Q: What type of travel incentives will tourists likely see from hotels, airlines and other businesses?
Wise: The tourism and hospitality industries were some of the hardest-hit industries, and several airlines extended their frequent flier awards a year so that the consumer would not lose out on their loyalty benefits. It can be difficult for a company to offer a lot of incentives due to financial losses in 2020 into 2021. Consumers recognize this, and as travel opens up more and more, what companies can do is provide that sense of welcoming back to consumers. Demand is increasing, so this can bring new opportunities once again for businesses in the destination. I think businesses in the destinations will offer incentives — because they want to attract new and existing clientele back to their service offering. For airlines and hotels, it is the chance to resume their services as they are central to how we get somewhere and then we need to stay somewhere.
Q: How will the demand for domestic tourism compare with international tourism?
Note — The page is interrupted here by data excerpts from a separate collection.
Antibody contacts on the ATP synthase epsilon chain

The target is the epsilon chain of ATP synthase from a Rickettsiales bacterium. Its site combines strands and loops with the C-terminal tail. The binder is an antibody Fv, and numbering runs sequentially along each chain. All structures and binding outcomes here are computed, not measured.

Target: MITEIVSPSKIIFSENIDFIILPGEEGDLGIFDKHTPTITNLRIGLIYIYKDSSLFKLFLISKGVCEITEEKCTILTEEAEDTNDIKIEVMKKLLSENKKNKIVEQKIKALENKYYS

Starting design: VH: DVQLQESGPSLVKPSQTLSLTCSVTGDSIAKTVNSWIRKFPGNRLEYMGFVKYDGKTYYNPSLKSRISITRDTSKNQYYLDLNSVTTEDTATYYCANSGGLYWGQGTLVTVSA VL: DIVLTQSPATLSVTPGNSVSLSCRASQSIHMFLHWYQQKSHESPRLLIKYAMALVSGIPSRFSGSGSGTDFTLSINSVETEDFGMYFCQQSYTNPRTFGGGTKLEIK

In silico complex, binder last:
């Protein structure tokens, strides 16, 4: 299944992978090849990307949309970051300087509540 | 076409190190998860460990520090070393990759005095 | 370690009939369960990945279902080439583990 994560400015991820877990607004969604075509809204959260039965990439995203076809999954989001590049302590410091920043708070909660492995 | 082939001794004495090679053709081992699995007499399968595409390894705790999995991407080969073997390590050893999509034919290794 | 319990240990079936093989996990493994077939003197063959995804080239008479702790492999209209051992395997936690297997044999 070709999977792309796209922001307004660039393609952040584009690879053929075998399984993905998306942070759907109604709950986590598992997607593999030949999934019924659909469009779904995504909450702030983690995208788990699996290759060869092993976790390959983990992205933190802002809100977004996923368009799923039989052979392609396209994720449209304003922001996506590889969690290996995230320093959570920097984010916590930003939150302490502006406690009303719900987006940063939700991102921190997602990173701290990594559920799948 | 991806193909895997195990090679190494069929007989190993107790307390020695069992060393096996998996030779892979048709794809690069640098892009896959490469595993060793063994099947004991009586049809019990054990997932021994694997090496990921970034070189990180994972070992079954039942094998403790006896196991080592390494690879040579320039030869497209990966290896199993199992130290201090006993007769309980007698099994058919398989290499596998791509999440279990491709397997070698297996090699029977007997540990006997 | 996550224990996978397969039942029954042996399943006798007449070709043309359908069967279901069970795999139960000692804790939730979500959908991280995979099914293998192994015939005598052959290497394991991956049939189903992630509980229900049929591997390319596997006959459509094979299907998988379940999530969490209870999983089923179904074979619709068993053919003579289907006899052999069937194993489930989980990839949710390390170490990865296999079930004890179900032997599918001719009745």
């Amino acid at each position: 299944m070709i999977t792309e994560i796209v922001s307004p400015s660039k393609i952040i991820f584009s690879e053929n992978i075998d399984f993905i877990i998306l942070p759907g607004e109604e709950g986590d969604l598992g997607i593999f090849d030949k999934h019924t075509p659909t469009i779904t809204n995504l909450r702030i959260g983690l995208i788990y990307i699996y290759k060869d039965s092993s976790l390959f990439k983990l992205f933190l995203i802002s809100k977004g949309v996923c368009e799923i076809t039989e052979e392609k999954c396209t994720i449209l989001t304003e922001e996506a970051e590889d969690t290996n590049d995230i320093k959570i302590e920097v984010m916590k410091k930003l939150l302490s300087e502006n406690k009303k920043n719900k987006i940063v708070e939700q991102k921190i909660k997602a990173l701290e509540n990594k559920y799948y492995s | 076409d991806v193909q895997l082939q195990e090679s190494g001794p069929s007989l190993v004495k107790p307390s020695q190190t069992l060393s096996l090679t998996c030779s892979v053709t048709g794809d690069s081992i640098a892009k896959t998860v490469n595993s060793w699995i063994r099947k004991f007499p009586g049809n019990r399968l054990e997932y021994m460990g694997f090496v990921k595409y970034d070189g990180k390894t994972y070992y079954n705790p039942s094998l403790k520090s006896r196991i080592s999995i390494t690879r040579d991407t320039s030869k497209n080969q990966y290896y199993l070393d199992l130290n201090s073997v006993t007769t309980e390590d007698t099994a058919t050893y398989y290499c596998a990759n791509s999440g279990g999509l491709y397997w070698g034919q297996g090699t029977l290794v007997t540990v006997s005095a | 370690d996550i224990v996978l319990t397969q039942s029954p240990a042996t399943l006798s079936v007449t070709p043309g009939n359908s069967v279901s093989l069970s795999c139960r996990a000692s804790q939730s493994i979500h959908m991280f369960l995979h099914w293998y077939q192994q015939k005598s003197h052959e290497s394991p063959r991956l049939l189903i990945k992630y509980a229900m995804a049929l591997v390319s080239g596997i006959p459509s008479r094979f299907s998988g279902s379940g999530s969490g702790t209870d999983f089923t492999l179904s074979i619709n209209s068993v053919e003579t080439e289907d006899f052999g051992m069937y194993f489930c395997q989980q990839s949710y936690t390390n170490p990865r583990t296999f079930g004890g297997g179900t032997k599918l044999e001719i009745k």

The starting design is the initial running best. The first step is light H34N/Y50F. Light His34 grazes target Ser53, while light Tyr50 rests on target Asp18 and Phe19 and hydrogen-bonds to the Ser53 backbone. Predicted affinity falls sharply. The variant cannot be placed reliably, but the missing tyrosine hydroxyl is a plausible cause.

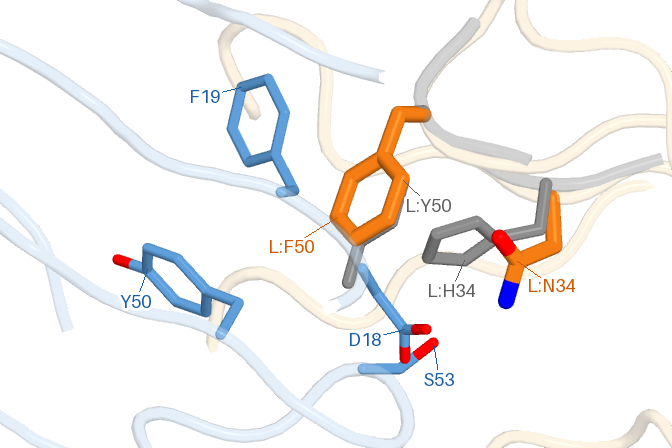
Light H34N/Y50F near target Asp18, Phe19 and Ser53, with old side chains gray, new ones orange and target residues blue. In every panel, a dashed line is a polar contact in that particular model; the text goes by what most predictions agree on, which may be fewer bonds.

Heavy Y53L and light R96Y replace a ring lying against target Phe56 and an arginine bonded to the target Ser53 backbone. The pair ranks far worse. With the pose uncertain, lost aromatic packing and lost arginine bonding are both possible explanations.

Wise: There have been limited flights internationally since the pandemic. This means that prices to fly internationally might not be as competitive. As the airlines look at search trends and determine where people want to go, they will likely then respond by expanding service offerings. At the moment, I believe that initially domestic tourism will benefit in this recovery period due to regularly scheduled services that were maintained through the pandemic. As airlines increase international routes, this may spark more competition between airlines to cater to international tourism more in the future.
Q: How long will it take for Arizona to bounce back from the damaging tourism decline in 2020?
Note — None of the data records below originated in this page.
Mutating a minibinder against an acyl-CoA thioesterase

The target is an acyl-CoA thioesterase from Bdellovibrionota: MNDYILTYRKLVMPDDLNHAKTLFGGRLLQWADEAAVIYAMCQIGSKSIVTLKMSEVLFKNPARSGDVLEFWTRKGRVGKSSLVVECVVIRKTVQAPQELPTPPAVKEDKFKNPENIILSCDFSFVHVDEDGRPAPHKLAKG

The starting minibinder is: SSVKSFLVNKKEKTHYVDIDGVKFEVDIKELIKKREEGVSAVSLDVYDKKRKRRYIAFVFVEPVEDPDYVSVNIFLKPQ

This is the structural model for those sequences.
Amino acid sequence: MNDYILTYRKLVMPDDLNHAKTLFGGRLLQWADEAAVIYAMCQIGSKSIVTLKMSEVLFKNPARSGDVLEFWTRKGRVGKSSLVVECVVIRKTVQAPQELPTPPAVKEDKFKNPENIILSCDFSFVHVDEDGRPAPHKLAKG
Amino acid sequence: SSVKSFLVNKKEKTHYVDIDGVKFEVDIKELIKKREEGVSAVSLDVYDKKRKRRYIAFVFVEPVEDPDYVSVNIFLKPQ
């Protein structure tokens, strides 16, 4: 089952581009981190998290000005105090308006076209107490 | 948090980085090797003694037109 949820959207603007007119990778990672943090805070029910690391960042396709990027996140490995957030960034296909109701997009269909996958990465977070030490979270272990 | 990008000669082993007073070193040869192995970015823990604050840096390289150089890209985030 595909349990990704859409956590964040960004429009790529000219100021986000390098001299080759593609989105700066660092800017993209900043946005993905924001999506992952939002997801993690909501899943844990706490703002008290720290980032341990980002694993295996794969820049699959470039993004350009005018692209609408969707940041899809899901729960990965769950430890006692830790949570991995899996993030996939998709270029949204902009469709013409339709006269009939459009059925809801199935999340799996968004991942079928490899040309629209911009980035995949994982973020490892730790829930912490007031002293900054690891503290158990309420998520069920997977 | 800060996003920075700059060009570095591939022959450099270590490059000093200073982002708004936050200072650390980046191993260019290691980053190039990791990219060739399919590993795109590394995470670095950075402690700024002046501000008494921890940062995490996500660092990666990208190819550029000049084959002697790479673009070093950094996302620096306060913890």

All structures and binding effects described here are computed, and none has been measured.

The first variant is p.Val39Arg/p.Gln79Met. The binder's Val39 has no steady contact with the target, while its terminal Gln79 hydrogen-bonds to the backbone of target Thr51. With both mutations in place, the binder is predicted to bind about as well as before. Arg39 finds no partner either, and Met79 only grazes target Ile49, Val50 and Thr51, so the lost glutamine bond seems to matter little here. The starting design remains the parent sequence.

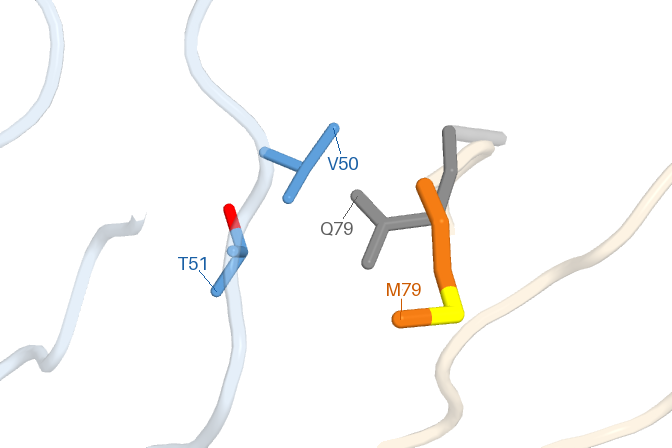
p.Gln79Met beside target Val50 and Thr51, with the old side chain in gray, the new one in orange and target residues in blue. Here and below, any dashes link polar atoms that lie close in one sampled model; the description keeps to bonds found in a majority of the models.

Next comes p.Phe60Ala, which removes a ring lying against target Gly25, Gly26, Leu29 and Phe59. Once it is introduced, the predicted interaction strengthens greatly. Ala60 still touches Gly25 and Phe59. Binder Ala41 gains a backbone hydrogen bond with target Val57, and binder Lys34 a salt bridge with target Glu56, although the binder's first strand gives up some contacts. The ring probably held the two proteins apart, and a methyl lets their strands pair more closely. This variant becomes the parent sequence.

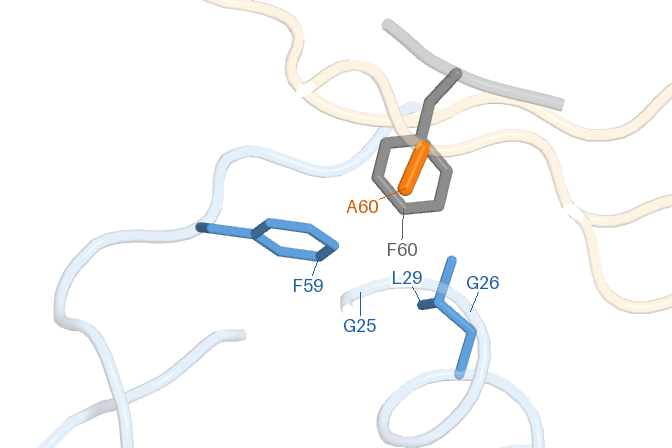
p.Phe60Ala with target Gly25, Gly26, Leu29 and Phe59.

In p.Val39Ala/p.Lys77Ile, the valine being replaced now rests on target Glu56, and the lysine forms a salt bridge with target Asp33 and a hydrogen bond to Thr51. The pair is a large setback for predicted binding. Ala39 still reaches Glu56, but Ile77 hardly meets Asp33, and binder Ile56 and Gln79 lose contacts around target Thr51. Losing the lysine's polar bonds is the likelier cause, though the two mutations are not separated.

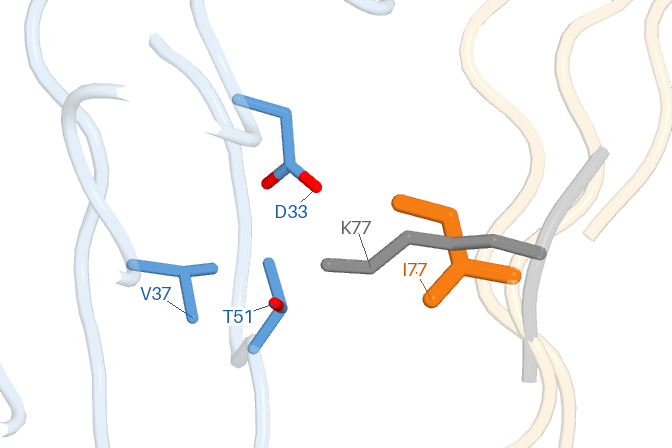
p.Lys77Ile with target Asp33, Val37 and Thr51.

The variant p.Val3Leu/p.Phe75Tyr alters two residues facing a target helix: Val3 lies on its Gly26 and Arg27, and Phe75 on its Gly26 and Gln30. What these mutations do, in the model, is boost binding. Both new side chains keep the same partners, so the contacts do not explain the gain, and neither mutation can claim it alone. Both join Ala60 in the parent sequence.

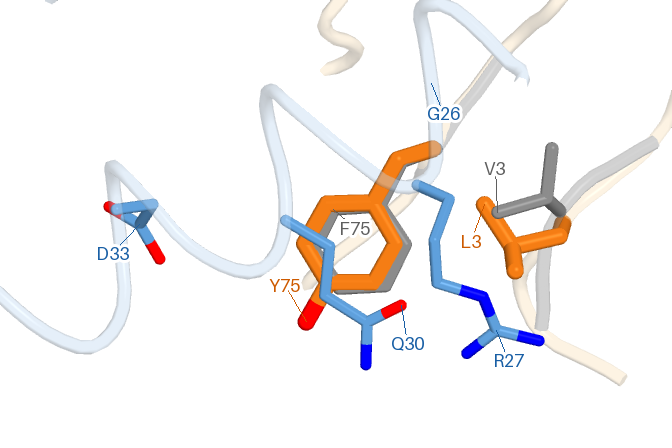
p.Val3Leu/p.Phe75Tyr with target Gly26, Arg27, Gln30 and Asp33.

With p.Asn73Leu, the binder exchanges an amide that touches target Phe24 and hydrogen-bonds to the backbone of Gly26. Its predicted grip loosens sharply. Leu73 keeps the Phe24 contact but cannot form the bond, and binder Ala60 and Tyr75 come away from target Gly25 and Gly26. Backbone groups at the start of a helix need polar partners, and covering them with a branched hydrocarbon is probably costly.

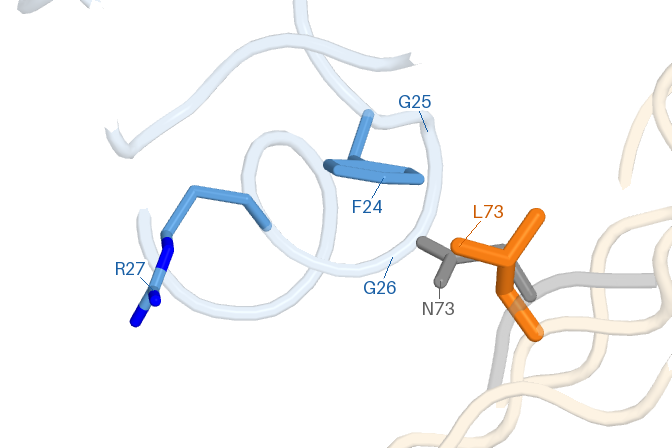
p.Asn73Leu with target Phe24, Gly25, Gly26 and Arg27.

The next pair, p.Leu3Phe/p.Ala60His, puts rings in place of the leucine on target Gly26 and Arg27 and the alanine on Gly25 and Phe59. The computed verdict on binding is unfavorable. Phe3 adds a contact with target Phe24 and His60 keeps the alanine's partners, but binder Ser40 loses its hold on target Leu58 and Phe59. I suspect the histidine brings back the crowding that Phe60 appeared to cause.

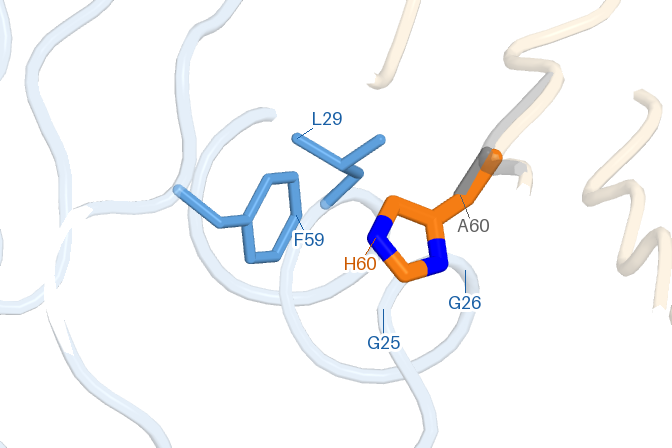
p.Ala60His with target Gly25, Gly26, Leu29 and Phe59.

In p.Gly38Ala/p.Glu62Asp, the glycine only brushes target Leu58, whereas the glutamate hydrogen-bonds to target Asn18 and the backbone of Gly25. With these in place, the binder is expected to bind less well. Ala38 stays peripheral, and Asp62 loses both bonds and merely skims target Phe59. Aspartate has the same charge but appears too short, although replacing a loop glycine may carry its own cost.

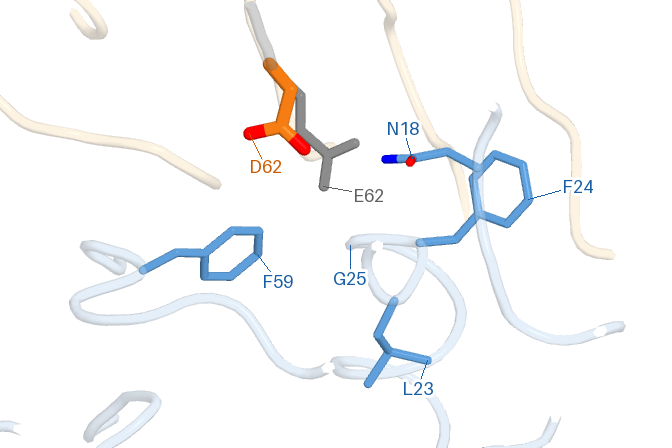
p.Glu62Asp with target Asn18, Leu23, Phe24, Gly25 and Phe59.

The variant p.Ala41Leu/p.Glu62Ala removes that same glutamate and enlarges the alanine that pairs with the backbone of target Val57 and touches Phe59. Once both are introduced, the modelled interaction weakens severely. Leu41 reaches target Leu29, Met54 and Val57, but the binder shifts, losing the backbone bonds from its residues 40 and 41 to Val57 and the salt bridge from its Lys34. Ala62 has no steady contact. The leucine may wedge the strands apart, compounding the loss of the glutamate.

Wise: This is a difficult question, and time will tell. It will likely happen in different phases across the state based on a destination’s capacity to welcome back tourists. You could say we are seeing a bounce back already in parts of the Valley. For instance, it was reported in the news that there are now more restaurants open in Phoenix than pre-pandemic. The number of people passing through airport security to board flights has significantly increased since this time last year, looking at daily TSA passenger figures. We are still not at 2019 numbers, but increases over the past few months are certainly evident.
There is also a noticeable difference in the amount of people out in the city. It was reported that resorts in Scottsdale are seeing increased demand as people look to go out and travel again, with some resorts reaching 90% capacity over recent weekends. Times of decline are times to really strategize, and we see this with new hotels being constructed during the pandemic. These projects create and maintain jobs in the construction industry, the same with planning new restaurants and fixing up the spaces, as these business owners or investors are planning for the right time to open.
Hoffman: There is every reason to believe that spring 2022 will see tourism numbers back to 2019 levels. This will be welcome to industry participants and will set the stage for future growth trends that match pre-pandemic levels. But any indication that the virus is making a comeback or that vaccines are becoming less effective will stifle growth in this area significantly. But with each passing month, pandemic memories should fade and preferences for travel should reemerge.